Above instances and many more similar ones, have always shown that the power of a team or set of people working in a synchronous mode can make the most drab, mundane or difficult task feasible. Each one has their own strengths and weakness. On pooling the efforts, the strengths add on, cancelling out the respective weakness amongst each other. Eventually together the task at hand is settles. While man is an social animal; each one has their own plate to handle. Learning when to combine the plates together for a splendid meal and when to have them independently at the right time, helps to balance the individual mind with the social order. Life needs both, individual as well as group effort. Too much of wither can result in proper gain of none or loss of all.
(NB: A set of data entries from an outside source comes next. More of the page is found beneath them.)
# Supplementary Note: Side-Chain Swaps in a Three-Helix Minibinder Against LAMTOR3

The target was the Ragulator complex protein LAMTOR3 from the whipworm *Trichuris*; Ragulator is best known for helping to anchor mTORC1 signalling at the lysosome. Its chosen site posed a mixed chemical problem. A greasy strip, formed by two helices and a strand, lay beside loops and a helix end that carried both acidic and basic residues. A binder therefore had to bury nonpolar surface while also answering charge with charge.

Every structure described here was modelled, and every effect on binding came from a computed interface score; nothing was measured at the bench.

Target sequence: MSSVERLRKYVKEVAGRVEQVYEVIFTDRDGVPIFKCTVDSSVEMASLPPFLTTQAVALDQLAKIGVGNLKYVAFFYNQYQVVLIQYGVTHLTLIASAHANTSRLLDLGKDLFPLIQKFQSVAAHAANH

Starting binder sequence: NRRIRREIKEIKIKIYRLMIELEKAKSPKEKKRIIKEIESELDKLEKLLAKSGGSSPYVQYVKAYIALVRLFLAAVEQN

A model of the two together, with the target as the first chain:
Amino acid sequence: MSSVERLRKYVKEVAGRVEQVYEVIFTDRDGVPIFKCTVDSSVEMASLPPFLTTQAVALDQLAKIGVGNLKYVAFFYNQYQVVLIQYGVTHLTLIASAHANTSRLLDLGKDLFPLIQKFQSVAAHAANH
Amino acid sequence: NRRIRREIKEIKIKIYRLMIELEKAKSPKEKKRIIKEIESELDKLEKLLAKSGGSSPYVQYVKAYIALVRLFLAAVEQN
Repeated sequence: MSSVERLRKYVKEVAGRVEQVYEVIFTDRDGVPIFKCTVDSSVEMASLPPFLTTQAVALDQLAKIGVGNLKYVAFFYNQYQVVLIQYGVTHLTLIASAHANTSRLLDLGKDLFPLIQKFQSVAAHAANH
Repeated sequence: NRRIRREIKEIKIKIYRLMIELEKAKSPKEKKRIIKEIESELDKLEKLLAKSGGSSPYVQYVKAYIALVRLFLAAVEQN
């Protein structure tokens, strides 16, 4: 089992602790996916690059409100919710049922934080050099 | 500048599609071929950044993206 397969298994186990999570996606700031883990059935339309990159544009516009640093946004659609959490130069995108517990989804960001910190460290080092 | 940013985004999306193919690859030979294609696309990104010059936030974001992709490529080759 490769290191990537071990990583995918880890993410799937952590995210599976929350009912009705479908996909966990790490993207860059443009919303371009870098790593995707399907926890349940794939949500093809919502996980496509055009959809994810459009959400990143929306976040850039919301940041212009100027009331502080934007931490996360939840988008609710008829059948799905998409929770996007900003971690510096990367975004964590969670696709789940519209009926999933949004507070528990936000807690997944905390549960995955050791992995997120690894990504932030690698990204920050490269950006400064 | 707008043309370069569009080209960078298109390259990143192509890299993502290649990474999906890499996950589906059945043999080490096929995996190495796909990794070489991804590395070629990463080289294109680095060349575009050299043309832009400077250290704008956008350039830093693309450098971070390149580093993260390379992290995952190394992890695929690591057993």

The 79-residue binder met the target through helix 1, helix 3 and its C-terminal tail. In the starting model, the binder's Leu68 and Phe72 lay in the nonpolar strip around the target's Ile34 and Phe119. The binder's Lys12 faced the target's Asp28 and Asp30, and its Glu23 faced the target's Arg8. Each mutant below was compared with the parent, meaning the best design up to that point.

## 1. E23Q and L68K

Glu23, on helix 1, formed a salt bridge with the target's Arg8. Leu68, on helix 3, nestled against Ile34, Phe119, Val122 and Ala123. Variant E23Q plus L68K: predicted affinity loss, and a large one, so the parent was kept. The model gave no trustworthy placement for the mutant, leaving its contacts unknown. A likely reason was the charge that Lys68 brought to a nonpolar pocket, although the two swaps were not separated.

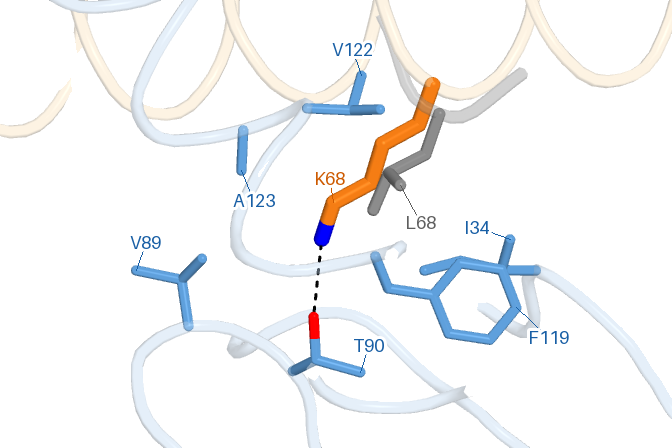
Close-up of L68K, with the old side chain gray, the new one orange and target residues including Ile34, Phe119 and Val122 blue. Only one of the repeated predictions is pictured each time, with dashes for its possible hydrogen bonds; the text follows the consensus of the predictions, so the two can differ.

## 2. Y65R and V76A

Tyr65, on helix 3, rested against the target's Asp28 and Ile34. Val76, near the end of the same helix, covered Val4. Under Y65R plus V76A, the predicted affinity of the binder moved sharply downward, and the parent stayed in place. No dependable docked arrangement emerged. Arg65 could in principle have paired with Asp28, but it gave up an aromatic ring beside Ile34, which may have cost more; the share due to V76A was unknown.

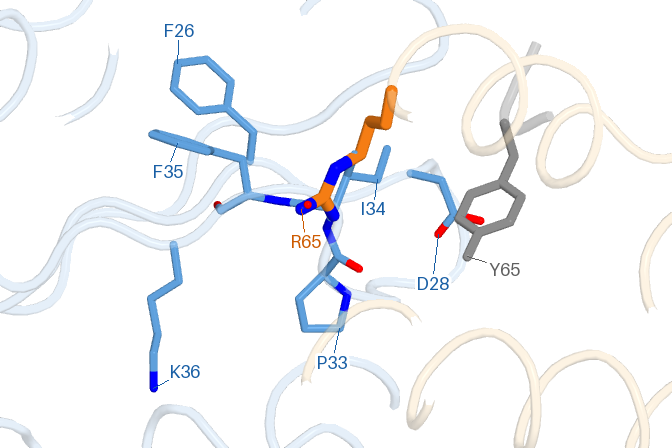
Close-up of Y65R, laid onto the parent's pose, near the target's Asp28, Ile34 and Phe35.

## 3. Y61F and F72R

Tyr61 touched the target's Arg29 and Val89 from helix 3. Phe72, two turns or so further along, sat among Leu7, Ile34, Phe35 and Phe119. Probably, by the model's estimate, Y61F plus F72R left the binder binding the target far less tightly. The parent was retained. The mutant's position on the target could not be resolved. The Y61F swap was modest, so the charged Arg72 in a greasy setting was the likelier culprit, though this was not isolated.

“Alone we can do so little; together we can do so much” Helen Keller

The Stone Soup Story
Many years ago three soldiers, hungry and weary of battle, came upon a small village. The villagers, suffering a meagre harvest and the many years of war, quickly hid what little they had to eat and met the three at the village square, wringing their hands and bemoaning the lack of anything to eat. The soldiers spoke quietly among themselves and the first soldier then turned to the village elders. Your tired fields have left you nothing to share, so we will share what little we have – the secret of how to make soup from stones.’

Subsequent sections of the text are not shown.